Last night when I got home from a store meeting for my second job, I was starving and I craved a little bit of everything. I had a healthy dinner planned - taco salad from the 93% lean ground beef I had made in the afternoon. But I ate that and was still hungry. So I had a serving of the leftover mac & cheese in the fridge. Still hungry. And as I was sitting on the couch watching Elf, I wanted to be Buddy the Elf... I wanted syrup on my pancakes. And candy by the handful. I haven't been craving sugar. But watching all the sweet goodness, I wanted it all and I wanted it now.

So I decided I would give in - just a little. I would have a tablespoon of the dark chocolate peanut butter I had carefully hidden in the back of the pantry. But rather than use my measuring spoon, I used a regular spoon. And one bite quickly led to me eating it out of the jar with a spoon (Gross, I know. But this blog is all about full-disclosure!). After a minute, I realized how awful that was so I put the jar away and returned to my movie. But the sweets had me wanting something salty. So I finished the movie munching on some blue corn tortilla chips.

Where did this come from and why?! I was in a great mood when I got back from the meeting, so it wasn't emotional eating. It wasn't that I was having a sugar craving, because I went from cheesy to sweet to salty - and could have easily just kept going. I peeked at the scale this morning to see a much-deserved gain from Saturday morning's weigh in at 143.2, but I sighed in relief as I realized I have until this coming Saturday to make up for my night of mindless eating. But in order to correct the problem, I need to admit that it was such and then figure out why I let it happen in the first place.

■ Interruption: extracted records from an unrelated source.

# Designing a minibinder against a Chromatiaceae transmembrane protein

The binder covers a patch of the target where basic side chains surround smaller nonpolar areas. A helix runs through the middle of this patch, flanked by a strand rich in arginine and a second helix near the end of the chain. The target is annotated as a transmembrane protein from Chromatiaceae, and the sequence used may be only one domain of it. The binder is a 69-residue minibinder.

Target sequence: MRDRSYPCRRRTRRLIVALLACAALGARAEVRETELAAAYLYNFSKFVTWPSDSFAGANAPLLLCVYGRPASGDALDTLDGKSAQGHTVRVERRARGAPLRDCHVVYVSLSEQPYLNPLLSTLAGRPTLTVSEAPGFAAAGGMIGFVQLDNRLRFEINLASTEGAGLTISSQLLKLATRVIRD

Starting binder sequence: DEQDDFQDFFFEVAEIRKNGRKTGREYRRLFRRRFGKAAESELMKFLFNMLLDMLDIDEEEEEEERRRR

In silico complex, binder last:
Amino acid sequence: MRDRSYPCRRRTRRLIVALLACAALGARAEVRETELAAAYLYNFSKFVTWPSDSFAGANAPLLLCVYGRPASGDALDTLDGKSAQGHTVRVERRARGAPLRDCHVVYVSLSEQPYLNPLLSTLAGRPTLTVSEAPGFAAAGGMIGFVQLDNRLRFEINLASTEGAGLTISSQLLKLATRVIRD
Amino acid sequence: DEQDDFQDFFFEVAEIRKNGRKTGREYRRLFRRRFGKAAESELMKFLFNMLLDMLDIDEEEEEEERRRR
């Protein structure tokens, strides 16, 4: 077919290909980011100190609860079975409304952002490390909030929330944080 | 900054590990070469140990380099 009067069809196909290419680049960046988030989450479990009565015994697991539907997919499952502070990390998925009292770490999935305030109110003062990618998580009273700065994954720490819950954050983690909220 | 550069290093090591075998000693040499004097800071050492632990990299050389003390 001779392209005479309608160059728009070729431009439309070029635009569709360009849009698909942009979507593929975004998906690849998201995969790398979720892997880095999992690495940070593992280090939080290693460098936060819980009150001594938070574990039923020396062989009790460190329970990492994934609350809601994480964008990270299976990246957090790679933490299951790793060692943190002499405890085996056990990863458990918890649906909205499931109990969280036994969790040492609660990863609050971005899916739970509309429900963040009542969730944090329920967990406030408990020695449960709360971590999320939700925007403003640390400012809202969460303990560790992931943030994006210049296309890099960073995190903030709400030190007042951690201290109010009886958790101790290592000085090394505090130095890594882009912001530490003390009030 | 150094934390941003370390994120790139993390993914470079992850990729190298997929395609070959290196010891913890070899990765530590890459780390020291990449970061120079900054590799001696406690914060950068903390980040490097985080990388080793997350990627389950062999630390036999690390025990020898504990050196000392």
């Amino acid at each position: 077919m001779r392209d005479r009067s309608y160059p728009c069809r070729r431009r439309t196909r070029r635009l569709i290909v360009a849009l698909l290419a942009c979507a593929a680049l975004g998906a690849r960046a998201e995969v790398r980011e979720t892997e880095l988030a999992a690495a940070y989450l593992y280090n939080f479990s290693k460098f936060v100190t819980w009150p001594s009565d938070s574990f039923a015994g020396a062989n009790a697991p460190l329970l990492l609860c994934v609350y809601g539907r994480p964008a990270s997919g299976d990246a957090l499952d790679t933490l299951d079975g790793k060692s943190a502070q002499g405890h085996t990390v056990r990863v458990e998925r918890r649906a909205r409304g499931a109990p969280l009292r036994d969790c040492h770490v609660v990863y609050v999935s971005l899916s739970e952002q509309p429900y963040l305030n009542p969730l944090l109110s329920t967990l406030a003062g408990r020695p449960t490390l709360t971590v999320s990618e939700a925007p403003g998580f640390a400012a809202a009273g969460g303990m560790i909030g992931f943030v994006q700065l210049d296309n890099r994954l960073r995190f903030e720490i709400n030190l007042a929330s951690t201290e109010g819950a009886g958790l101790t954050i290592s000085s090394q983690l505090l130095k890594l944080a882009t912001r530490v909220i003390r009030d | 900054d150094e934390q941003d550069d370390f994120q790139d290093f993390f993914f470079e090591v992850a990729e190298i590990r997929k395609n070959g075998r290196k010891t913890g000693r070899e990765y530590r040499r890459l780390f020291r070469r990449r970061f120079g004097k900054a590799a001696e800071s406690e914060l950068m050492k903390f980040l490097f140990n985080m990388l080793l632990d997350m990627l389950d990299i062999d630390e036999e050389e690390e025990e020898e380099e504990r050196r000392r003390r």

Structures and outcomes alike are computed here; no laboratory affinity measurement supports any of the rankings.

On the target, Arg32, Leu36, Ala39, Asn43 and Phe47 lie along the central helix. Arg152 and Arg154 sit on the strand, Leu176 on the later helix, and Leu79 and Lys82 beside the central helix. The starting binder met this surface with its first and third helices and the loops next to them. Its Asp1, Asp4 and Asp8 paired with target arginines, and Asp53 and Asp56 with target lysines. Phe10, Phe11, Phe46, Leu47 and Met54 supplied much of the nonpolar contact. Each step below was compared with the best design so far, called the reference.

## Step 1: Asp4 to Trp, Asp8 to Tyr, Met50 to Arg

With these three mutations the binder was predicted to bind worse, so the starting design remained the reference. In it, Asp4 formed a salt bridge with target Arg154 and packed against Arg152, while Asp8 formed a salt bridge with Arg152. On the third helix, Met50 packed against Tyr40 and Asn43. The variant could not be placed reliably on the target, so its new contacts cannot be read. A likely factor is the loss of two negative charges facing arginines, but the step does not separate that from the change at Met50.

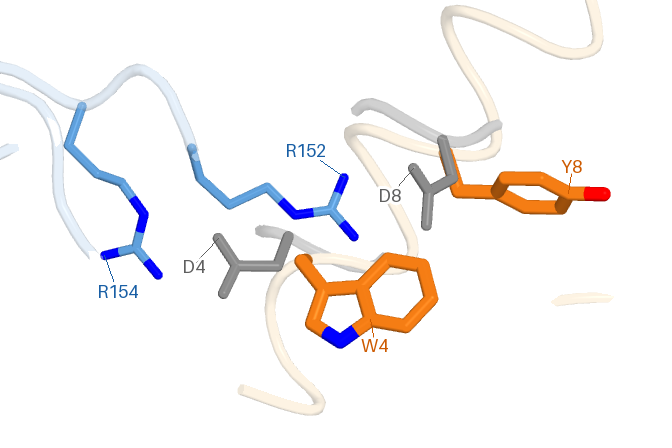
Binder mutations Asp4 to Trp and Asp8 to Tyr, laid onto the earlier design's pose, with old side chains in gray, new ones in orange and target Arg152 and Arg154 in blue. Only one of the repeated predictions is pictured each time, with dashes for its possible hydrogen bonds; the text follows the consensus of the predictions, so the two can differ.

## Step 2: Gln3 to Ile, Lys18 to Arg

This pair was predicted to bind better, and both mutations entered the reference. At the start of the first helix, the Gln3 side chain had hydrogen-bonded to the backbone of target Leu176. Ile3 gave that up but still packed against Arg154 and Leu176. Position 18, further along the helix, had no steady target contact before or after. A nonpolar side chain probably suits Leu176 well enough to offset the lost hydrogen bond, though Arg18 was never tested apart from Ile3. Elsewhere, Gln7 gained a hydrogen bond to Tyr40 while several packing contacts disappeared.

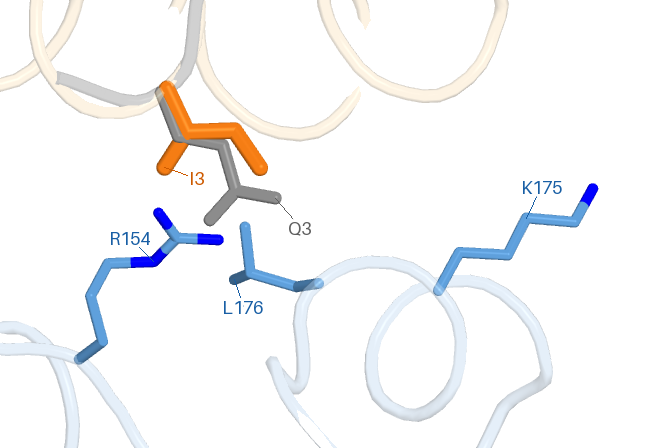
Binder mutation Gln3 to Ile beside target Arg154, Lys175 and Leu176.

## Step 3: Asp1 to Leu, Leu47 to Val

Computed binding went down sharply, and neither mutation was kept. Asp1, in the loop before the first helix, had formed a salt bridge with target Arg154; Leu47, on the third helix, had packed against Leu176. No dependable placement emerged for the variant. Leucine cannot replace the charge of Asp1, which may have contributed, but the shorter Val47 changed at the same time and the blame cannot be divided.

And this morning, I remembered texting Nicole over the weekend about being so close to goal. I admitted something that will sound strange to most people: I'm scared of being so close to goal. Shouldn't I be celebrating that in 3.2 pounds I will go from weight loss mode to maintenance mode? Shouldn't it excite me to be so close and know that I could potentially reach this in the next couple weeks? Why do I get anxious at the idea instead?

It's unfamiliar.

I've been struggling with weight loss since finishing my undergrad degree in 2007. I started WW the summer after I stepped on the scale and saw 180.0. In six months, I was at 145 - close to goal - and I stopped. I hung out with friends and went out for drinks when I knew I should have been at the gym. I chose to bake (and eat) lots of cookies instead of the salads I had gotten used to. And before I knew it, I was back to 170. I haven't been below 145 since then. This is new territory.

Reaching goal means my WW goes into maintenance mode. I get more points... I've never been given more than 29 daily points a day. (Granted, I have eaten way beyond my daily and weekly points. But it's never been the recommendation!) The freedom, the extra points, it makes me nervous. I've been in weight loss mode for so many years that the change makes me a little anxious. I know that sounds stupid, but I'm afraid the temptation to use those extra points on less healthy foods will get to me.

I refuse to let fear of the new phase of life and this weight loss journey get me down though. It is exciting! I am in better shape now than I think I've ever been in (read: not as skinny as I was in high school, but with stronger muscles and better endurance for physical activity). And I feel pretty (most days - especially when I take the time to do my hair and/or makeup). I refuse to be scared of maintenance, because I know that will lead me to making stupid decisions of what I eat; and I will not sabotage myself again - especially this close to goal! So today I'm drinking lots of tea and sticking to my daily points, working out with Ryan after work if job2 doesn't use my shift tonight, and I'm going after goal with a vengeance!